Budulec tworzący człowieka, a więc owe miliony atomów, protonów, elektronów,
ich forma materialna, energetyczna lub duchowa nosi w sobie pewne
właściwości wytłumaczalne jedynie istnieniem prawa naturalnego. W
świadomości każdego z nas istnieje mechanizm zezwalający określić to co
sprawiedliwe, dobre lub złe, piękne lub brzydkie itd. Być może właściwość ta
istnieją w całej ożywionej przyrodzie? Świadectwem jej istnienia jest np.
obrona własnego potomstwa przez samice różnych zwierząt,  ucieczka zwierząt
przed niebezpieczeństwem, śpiewy i prezentacja pięknego upierzenia wśród
ptaków, dzielenie się posiłkiem przez psy domowe itp. Wiele tych zachowań
opisuje Vitus B. Dröscher w swej ksiażce: “Reguła Przetrwania (PIW. Warszawa
1982r).
Pomijając inne właściwości postrzegania przez nas istnienia praw naturalnych
zastanówmy się nad “złem” i “dobrem” towarzyszącym od zarania wieków
człowiekowi i jego działaniu indywidualnemu lub jako zbiorowości.

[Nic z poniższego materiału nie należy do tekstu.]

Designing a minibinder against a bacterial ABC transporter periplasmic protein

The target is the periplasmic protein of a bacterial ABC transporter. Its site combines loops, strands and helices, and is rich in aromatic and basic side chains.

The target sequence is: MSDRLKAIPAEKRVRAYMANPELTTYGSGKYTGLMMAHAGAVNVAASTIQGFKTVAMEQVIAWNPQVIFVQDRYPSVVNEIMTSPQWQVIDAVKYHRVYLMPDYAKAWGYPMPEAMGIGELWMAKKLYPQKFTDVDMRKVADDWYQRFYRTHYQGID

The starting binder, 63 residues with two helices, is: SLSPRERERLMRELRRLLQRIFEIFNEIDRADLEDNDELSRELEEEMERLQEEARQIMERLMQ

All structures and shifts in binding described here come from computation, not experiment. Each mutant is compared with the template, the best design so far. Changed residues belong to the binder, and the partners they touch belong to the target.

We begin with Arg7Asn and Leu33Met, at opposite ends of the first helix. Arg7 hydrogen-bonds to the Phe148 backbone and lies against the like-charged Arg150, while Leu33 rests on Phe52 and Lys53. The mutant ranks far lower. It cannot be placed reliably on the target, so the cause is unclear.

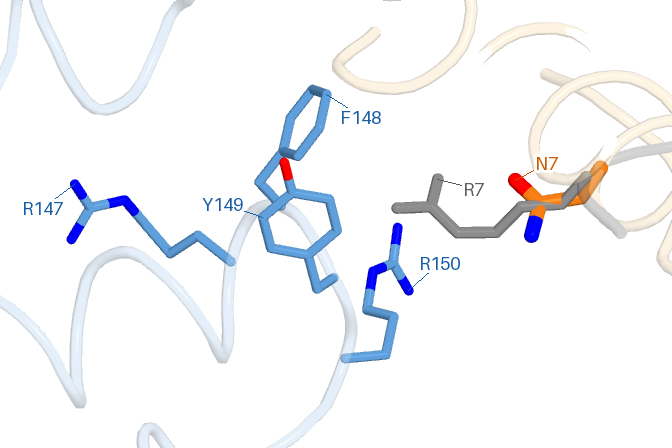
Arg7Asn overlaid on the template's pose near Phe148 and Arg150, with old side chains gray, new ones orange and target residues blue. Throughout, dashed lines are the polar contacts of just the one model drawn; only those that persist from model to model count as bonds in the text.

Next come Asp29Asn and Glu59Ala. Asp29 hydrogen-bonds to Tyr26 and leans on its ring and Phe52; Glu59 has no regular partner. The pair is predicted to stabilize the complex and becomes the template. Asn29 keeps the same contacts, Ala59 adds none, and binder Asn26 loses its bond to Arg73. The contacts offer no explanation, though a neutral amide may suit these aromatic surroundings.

Prawdopodobnie dobro w naszym życiu przeważa, w przeciwnym razie ludzkość by
dawno temu już wyginęła. Nie mniej “zło” jest bardziej spektakularne,
towarzyszą mu głębsze emocje, stąd stała próba człowieka jego okiełzania.

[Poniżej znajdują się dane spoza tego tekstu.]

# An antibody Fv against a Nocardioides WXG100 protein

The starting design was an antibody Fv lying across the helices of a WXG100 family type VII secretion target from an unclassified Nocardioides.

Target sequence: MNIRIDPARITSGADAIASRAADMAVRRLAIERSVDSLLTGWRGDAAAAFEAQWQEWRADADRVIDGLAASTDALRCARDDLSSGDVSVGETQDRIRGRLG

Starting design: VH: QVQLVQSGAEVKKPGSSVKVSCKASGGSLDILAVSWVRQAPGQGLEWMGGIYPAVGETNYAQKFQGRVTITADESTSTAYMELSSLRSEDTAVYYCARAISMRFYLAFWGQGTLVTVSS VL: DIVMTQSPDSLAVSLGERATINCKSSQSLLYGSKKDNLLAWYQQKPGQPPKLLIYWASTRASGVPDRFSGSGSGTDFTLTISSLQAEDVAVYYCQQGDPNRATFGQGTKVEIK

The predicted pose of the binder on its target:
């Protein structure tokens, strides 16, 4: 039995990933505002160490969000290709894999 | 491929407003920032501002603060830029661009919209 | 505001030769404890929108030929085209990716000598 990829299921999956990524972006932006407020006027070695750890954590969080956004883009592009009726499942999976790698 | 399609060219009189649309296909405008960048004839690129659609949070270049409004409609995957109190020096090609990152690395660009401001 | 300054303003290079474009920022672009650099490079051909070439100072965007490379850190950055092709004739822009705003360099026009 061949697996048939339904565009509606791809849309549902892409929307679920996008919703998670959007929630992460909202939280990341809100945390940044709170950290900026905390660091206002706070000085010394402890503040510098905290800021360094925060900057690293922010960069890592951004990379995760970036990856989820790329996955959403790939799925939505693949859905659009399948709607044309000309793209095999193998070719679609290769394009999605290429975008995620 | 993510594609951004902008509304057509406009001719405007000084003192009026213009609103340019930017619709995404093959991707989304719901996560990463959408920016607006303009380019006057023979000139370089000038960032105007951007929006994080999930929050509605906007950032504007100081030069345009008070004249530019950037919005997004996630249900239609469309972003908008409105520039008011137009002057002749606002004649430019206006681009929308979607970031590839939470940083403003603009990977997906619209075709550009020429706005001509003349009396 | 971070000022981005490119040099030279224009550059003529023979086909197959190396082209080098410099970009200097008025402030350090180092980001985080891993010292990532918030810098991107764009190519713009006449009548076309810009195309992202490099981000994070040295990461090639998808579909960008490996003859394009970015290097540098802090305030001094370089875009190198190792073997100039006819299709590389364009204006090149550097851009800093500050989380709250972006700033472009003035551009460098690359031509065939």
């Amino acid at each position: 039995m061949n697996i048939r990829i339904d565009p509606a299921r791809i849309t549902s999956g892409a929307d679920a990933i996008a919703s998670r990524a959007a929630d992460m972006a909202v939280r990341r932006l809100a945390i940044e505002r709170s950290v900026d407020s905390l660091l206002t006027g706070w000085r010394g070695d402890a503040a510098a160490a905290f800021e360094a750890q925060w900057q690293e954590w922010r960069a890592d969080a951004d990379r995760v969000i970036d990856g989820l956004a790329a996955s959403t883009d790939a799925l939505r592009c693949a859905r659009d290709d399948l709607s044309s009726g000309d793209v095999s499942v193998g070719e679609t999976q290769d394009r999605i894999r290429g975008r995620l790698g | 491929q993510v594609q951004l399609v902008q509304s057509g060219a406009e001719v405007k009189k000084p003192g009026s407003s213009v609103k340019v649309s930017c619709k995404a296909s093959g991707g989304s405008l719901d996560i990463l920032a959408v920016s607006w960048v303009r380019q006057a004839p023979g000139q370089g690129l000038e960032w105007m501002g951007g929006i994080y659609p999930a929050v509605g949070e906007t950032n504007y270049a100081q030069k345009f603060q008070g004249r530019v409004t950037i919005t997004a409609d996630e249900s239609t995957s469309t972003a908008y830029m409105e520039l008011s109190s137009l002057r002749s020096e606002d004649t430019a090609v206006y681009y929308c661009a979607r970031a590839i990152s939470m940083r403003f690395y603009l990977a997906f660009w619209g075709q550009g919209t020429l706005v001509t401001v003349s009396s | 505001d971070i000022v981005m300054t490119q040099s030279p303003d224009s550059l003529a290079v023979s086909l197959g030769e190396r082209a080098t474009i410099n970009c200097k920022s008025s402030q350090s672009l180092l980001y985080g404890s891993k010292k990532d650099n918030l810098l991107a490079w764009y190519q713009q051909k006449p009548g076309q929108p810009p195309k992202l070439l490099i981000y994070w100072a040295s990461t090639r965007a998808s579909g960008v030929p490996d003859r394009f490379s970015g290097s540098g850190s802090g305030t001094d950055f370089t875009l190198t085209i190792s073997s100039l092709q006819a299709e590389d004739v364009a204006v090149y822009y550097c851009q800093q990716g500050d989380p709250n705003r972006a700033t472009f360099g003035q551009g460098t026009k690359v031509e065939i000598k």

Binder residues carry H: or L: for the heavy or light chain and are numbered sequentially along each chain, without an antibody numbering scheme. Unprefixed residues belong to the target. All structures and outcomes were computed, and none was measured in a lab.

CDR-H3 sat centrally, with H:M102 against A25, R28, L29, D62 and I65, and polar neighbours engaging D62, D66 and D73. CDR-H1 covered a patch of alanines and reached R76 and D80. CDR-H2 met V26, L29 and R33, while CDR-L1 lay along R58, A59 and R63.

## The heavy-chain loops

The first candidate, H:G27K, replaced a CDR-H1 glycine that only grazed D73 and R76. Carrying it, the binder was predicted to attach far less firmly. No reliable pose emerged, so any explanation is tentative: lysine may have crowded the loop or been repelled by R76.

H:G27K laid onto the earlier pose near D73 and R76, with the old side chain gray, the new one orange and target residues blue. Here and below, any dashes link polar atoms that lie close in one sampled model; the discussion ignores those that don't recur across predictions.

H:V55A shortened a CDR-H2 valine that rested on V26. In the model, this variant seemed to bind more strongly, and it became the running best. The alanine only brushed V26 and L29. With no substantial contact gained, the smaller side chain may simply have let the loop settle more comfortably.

Złu towarzyszą zazwyczaj ból, cierpienie, rozpacz, unicestwienie. Dlatego
jego zwalczaniu poświęcamy tyle zapału, a nawet bezwzględności. Zło jest
jakby wirusem drzemiącym w każdym z nas. W pewnych sprzyjających warunkach
rozwija się błyskawicznie i atakuje całe społeczeństwa jak np. faszyzm,
bolszewizm, niosąc z sobą rozpacz  i unicestwienie. Przenosi się z jego
ogniska jak iskra, powodując nowe pożary nieraz w bardzo odległych
miejscach. Czasem zwycięża i pozostawia po sobie na wielkich obszarach
zgliszcza kwitnącej tam uprzednio cywilizacji. Na szczęście, ludzkość
została wyposażona w możliwość obrony przed owym nieszczęściem i wolno, z
pokolenia na pokolenie zawęża granice panującego zła, a niektóre jego
mutanty skutecznie zwalcza. Sięgając do dawnych czasów udało nam się
przezwyciężyć zwyczaj składania ludzkich ofiar czczonym wówczas przez
niektóre ludy bóstw, następnie wypleniliśmy na świecie ludożerstwo,
znieśliśmy niewolnictwo i nie mniej okrutny system pańszczyźniany, udało się
polepszyć straszne warunki pracy dzieci, kobiet i robotników w czasie
wczesnego kapitalizmu. Po drugiej wojnie światowej opracowano “prawa
człowieka” i społeczność międzynarodowa stara się je egzekwować. Ostatnio, w
wielu krajach powstało prawo chroniące także zwierzęta przed okrucieństwem.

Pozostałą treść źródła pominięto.